▸ DIRECTIONS: Using the entries below, write out the line with "Designer: Predicted affinity is much", the line with "Interviewer: What of", and every line in between, exactly as each is written.
Segment Start: AVAILABLE DATA
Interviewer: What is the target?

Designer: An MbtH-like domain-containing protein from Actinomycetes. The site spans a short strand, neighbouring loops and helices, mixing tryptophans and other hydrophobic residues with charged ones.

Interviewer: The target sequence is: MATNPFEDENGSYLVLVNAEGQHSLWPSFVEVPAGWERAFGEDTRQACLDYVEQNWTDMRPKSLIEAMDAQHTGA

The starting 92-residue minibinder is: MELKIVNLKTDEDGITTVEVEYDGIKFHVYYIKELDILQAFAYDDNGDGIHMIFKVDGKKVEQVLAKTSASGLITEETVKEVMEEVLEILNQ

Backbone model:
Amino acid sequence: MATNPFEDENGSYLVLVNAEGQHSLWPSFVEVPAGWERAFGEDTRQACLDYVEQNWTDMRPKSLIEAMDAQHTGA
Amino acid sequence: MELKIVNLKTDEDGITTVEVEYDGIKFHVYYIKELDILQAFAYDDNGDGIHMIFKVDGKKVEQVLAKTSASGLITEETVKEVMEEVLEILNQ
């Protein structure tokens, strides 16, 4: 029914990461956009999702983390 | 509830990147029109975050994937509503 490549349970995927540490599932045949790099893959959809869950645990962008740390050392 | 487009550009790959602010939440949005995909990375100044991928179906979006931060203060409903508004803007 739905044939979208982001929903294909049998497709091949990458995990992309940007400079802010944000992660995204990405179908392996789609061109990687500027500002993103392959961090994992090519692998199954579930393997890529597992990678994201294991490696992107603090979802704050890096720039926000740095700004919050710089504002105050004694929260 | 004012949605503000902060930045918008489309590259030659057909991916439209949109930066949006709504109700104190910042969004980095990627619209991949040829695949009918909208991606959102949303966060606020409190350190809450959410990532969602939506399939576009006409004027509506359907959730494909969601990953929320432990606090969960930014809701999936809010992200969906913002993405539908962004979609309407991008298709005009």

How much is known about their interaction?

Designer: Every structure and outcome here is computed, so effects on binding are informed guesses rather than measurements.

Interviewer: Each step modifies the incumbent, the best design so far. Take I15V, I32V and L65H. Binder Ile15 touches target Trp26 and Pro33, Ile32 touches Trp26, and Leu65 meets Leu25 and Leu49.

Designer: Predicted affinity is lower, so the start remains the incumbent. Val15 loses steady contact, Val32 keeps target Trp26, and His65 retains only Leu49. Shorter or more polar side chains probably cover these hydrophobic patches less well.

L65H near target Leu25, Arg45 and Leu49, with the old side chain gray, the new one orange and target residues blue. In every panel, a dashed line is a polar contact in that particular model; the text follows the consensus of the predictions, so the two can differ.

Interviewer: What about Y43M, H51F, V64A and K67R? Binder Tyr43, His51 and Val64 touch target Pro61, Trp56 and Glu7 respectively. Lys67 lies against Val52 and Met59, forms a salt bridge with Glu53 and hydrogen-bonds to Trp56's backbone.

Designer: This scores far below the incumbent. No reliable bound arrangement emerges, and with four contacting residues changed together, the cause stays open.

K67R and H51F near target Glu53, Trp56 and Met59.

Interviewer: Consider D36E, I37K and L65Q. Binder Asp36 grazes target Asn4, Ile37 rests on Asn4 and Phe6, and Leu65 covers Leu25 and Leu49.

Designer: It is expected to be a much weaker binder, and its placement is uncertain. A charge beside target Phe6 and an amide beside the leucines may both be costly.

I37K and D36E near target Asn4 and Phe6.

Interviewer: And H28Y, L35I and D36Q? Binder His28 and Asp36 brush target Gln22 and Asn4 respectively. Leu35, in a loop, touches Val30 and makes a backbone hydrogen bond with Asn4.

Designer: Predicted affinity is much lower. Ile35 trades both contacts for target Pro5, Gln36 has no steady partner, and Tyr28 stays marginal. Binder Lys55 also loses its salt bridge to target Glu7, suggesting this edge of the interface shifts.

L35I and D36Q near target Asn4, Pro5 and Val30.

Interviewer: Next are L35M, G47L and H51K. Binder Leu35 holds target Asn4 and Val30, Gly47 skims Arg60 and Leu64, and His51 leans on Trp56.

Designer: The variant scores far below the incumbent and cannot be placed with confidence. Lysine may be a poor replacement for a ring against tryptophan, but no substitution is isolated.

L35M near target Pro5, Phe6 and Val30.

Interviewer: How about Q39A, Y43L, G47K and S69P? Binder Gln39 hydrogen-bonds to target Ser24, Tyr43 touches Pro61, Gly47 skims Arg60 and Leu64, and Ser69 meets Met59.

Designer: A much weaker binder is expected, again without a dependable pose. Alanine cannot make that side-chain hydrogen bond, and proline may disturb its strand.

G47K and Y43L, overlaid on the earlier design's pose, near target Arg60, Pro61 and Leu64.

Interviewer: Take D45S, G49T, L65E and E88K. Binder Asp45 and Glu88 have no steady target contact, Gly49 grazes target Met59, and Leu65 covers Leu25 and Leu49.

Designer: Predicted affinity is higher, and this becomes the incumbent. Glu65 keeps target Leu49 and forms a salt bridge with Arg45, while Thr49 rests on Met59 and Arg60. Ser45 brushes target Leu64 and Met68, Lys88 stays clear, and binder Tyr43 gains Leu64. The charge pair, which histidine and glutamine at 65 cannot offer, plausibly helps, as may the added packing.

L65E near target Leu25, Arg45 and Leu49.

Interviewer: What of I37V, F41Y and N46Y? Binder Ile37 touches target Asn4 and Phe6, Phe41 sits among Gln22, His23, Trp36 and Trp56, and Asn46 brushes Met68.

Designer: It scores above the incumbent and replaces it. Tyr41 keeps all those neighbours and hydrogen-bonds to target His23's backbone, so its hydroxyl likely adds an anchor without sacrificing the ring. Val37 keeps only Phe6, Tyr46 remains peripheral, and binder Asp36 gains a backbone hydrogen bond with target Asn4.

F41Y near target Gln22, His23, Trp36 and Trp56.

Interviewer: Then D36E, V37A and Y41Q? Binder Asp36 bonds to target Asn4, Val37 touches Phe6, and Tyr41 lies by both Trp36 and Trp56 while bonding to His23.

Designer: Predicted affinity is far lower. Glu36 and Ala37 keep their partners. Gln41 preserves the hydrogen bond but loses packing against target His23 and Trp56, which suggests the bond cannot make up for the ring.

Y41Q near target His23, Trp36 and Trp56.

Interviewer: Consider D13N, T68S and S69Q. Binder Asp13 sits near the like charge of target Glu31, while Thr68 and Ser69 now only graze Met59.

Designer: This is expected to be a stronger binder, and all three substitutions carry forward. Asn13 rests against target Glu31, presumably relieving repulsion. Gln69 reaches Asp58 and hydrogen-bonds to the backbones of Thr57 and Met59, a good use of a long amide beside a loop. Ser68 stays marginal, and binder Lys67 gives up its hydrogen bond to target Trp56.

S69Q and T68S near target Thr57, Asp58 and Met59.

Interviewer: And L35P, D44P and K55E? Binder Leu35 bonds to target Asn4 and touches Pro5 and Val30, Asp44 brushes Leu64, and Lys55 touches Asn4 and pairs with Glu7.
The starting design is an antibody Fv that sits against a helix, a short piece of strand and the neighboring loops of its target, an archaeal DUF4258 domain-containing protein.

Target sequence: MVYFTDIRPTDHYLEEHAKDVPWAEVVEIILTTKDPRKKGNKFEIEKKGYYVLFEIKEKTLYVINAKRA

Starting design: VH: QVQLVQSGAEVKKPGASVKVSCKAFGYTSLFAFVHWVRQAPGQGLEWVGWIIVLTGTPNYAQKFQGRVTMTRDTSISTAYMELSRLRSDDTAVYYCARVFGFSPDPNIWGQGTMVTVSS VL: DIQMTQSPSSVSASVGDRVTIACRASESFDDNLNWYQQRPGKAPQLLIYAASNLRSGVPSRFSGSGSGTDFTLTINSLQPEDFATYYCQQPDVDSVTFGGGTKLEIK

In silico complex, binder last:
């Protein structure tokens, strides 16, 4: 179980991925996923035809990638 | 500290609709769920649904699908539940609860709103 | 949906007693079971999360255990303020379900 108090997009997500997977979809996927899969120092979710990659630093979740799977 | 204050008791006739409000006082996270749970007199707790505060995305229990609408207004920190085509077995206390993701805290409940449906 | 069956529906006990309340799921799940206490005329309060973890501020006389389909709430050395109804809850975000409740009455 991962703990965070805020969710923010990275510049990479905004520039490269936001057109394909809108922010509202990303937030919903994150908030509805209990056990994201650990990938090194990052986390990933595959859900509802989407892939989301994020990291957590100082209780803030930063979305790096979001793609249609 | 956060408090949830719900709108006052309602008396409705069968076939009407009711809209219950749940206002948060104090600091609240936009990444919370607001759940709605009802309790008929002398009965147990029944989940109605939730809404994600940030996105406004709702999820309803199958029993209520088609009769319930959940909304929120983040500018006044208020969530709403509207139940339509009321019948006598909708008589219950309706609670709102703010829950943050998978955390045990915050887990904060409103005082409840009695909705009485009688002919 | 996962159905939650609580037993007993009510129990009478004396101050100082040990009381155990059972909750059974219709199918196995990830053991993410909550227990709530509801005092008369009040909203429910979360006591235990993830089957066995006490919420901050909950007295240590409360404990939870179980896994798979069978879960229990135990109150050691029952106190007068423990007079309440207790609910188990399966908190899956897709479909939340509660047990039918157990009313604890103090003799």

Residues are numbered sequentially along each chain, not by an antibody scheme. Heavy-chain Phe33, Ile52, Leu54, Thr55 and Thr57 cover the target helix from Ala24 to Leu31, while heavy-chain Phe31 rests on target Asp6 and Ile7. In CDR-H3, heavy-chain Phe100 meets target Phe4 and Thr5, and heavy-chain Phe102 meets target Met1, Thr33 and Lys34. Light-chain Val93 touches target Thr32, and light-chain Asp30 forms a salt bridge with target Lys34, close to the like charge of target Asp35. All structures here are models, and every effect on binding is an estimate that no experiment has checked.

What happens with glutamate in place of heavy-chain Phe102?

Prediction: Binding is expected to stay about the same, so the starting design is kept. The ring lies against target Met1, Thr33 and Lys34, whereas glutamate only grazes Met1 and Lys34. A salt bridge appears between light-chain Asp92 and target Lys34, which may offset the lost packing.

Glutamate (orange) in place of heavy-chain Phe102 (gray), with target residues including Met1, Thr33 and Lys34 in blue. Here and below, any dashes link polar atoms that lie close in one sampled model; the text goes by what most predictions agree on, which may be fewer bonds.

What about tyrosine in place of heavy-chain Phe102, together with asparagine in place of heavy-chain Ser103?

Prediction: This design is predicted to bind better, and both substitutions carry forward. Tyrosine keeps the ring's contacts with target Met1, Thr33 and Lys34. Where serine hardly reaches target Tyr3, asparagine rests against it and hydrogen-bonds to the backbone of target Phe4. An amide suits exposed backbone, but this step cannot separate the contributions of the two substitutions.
Segment End: AVAILABLE DATA
▸ COMPLETED TASK:
Designer: Predicted affinity is much lower. Ile35 trades both contacts for target Pro5, Gln36 has no steady partner, and Tyr28 stays marginal. Binder Lys55 also loses its salt bridge to target Glu7, suggesting this edge of the interface shifts.

L35I and D36Q near target Asn4, Pro5 and Val30.

Interviewer: Next are L35M, G47L and H51K. Binder Leu35 holds target Asn4 and Val30, Gly47 skims Arg60 and Leu64, and His51 leans on Trp56.

Designer: The variant scores far below the incumbent and cannot be placed with confidence. Lysine may be a poor replacement for a ring against tryptophan, but no substitution is isolated.

L35M near target Pro5, Phe6 and Val30.

Interviewer: How about Q39A, Y43L, G47K and S69P? Binder Gln39 hydrogen-bonds to target Ser24, Tyr43 touches Pro61, Gly47 skims Arg60 and Leu64, and Ser69 meets Met59.

Designer: A much weaker binder is expected, again without a dependable pose. Alanine cannot make that side-chain hydrogen bond, and proline may disturb its strand.

G47K and Y43L, overlaid on the earlier design's pose, near target Arg60, Pro61 and Leu64.

Interviewer: Take D45S, G49T, L65E and E88K. Binder Asp45 and Glu88 have no steady target contact, Gly49 grazes target Met59, and Leu65 covers Leu25 and Leu49.

Designer: Predicted affinity is higher, and this becomes the incumbent. Glu65 keeps target Leu49 and forms a salt bridge with Arg45, while Thr49 rests on Met59 and Arg60. Ser45 brushes target Leu64 and Met68, Lys88 stays clear, and binder Tyr43 gains Leu64. The charge pair, which histidine and glutamine at 65 cannot offer, plausibly helps, as may the added packing.

L65E near target Leu25, Arg45 and Leu49.

Interviewer: What of I37V, F41Y and N46Y? Binder Ile37 touches target Asn4 and Phe6, Phe41 sits among Gln22, His23, Trp36 and Trp56, and Asn46 brushes Met68.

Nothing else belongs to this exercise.